Я обратил внимание на бессловесного генерала – вылитый Жуков, внешнее сходство поразительно, покруче, чем у народного артиста Ульянова. Ряженый сидел в первом ряду среди других военных и трудно было поверить, что это не сам творец Победы. Вот уж точно, интересная технология: сначала решается вопрос, как обывателю стать статистом, потом – как превратить статиста в Жукова. Но тут организаторы съемок не просчитали все до конца: по статусу ряженого, приходившемуся на воссоздаваемый год, ему полагались погоны маршала.

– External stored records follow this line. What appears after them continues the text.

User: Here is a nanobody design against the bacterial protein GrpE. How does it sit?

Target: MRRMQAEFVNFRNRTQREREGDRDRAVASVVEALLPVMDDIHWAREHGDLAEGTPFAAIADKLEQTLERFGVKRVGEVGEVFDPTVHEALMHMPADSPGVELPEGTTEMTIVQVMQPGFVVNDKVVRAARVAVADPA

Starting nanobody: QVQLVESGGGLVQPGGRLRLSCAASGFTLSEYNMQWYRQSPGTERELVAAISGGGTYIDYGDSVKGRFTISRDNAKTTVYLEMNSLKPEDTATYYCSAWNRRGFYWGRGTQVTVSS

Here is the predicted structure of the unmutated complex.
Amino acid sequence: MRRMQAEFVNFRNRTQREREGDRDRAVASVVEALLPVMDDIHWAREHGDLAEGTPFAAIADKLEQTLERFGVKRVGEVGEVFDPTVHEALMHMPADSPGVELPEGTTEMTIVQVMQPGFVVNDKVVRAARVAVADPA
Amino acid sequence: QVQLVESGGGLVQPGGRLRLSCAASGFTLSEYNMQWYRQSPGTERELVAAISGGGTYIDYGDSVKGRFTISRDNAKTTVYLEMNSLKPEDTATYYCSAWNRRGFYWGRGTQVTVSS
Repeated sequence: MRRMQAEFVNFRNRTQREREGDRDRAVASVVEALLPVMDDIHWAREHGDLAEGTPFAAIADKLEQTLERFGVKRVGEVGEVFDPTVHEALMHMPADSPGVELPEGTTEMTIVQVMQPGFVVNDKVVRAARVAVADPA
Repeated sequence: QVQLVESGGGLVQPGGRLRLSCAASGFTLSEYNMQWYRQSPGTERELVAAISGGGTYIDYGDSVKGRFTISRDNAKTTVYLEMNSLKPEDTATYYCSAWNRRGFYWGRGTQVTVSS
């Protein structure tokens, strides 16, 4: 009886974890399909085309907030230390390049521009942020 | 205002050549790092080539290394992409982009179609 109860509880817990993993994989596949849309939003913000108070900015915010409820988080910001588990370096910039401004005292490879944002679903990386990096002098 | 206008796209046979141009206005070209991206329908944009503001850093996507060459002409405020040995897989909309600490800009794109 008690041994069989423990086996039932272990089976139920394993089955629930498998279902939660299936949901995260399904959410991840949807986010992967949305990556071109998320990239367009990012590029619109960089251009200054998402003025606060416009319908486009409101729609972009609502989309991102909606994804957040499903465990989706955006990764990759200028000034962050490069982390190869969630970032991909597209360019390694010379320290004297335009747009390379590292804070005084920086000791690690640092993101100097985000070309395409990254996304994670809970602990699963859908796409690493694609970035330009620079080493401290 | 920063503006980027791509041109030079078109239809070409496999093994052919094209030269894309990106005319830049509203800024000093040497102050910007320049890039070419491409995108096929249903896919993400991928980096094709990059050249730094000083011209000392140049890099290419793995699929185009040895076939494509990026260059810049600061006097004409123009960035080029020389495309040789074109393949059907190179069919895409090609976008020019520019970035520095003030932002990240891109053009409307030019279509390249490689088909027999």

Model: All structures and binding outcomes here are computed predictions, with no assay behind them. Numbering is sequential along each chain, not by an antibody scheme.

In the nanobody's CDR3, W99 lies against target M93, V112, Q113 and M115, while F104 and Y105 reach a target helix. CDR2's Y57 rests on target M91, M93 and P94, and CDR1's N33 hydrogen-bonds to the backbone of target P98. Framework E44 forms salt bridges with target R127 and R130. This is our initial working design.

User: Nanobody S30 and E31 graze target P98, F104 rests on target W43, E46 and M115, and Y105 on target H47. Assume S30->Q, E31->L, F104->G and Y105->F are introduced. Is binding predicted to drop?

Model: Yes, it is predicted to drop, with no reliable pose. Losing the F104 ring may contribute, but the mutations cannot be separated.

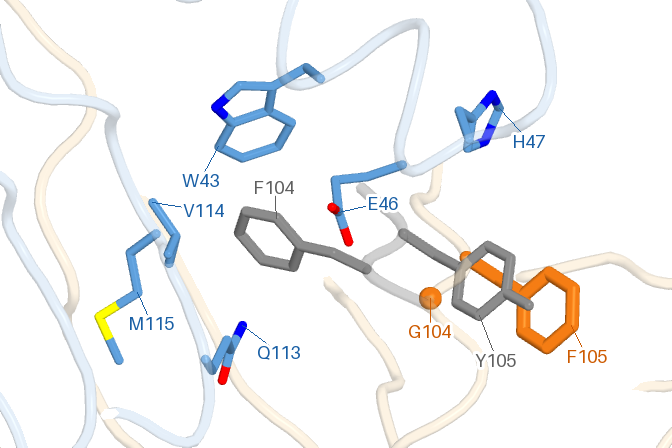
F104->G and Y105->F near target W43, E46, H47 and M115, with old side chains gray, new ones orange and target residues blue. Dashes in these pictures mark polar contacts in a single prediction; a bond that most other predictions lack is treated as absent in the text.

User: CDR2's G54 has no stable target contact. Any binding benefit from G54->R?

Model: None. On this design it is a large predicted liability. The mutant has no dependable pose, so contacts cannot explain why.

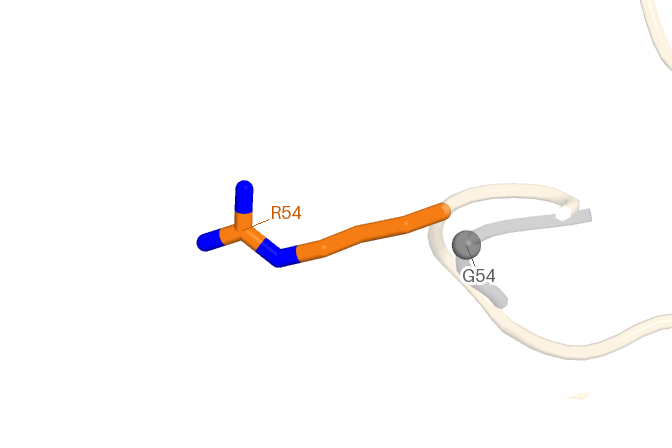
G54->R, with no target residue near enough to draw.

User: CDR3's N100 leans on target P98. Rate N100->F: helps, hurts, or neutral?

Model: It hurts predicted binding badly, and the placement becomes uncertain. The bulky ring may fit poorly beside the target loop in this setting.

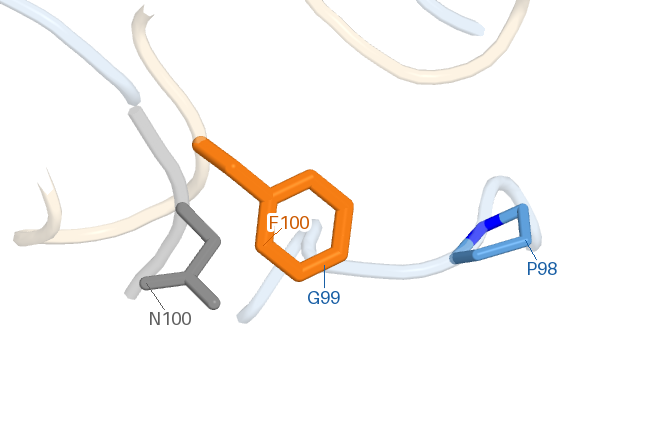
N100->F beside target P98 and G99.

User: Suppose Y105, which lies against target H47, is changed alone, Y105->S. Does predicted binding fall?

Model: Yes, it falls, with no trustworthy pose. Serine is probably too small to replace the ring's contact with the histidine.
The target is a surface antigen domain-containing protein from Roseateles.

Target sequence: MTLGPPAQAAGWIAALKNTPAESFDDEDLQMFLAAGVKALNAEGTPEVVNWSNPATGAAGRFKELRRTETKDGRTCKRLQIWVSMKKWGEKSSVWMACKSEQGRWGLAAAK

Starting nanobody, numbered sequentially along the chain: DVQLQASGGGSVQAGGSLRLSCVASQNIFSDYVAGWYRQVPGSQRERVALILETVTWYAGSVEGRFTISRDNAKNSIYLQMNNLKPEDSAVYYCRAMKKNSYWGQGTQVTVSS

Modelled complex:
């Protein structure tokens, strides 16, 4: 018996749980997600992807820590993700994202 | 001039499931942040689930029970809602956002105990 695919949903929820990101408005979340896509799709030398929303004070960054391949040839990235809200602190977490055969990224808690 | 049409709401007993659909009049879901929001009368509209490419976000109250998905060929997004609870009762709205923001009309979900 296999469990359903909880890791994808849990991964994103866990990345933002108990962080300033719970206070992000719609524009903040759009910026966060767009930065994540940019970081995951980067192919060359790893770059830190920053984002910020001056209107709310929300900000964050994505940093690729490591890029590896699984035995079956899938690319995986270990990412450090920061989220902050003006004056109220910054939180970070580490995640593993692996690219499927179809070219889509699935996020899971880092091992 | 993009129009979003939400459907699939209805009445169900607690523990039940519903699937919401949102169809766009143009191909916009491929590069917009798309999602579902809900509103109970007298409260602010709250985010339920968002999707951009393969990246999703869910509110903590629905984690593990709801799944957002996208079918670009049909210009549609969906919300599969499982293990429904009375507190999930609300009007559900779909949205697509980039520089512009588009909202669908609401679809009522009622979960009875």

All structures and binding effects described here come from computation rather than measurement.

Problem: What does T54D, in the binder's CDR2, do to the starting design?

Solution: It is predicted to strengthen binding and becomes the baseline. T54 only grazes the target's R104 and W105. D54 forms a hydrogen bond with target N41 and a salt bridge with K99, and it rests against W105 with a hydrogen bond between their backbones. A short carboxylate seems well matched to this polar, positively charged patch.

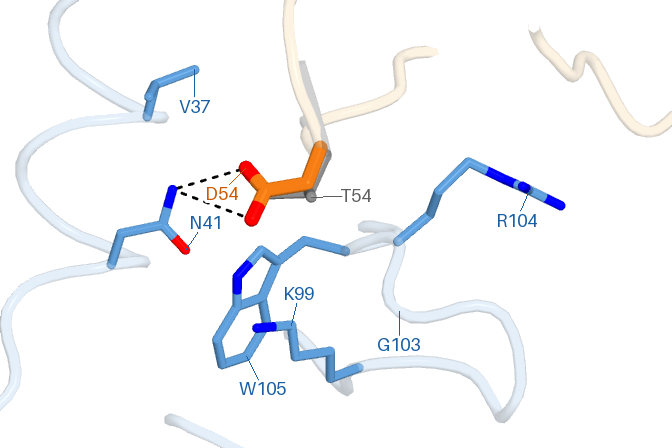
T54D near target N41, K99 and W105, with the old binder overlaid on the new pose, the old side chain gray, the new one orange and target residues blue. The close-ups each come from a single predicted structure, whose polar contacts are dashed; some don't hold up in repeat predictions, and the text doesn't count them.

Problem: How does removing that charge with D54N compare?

Вообще вопрос сходства меня давно волнует. Даже Рябчиков со мной согласился: все уже было на нашей планете. Наслаждаемся новыми экранизациями, повторами, переизданиями, перелицовками или, как их там называют ученые люди, подскажите… Ах, да, римейками, сиквелами, симулякрами и муляжами. Как кто-то, опять же, выразился, простор живет повторами. Есть близнецы естественные, это когда общность по родству. Так внутренности Риги похожи на Берн, Берн, вероятно, похож на Львов, улицы Львова (где-то в чем-то) напоминают Вену, Вена, возможно, Женеву, Вюрцбург Прагу, Прага, отчасти, смахивает на Z. Вполне понятно и объяснимо. Архитектура, она всегда что-нибудь отражает. И могла бы быть германской даже в бывшей африканской колонии, если за дело брались немцы с консортами. (Надо как-нибудь съездить в Намибию, проверить.)
* * *
Следы моих дискуссий – любых, и с кандидаткой в тещи, и с Непостижимкой, и с Рябым, как критические газетные статьи в тех углах, где от стены отодраны обои. Вот он подлинный палимпсест, культурные слои. Но я докопался до главного: моя проблема заключается в необходимости постоянно что-то кому-то доказывать! По долгу службы – как правило. Наработанного авторитета никогда не бывает много. Всегда найдется кто-нибудь, кто поставит его под сомнение. Да и на досуге или, скажем так, внеурочно, когда досугу самое время и место случиться: какое там – отдохнуть, привести в порядок чувства, мысли или хотя бы арендуемую квартиру! Ведь вновь продолжается бой.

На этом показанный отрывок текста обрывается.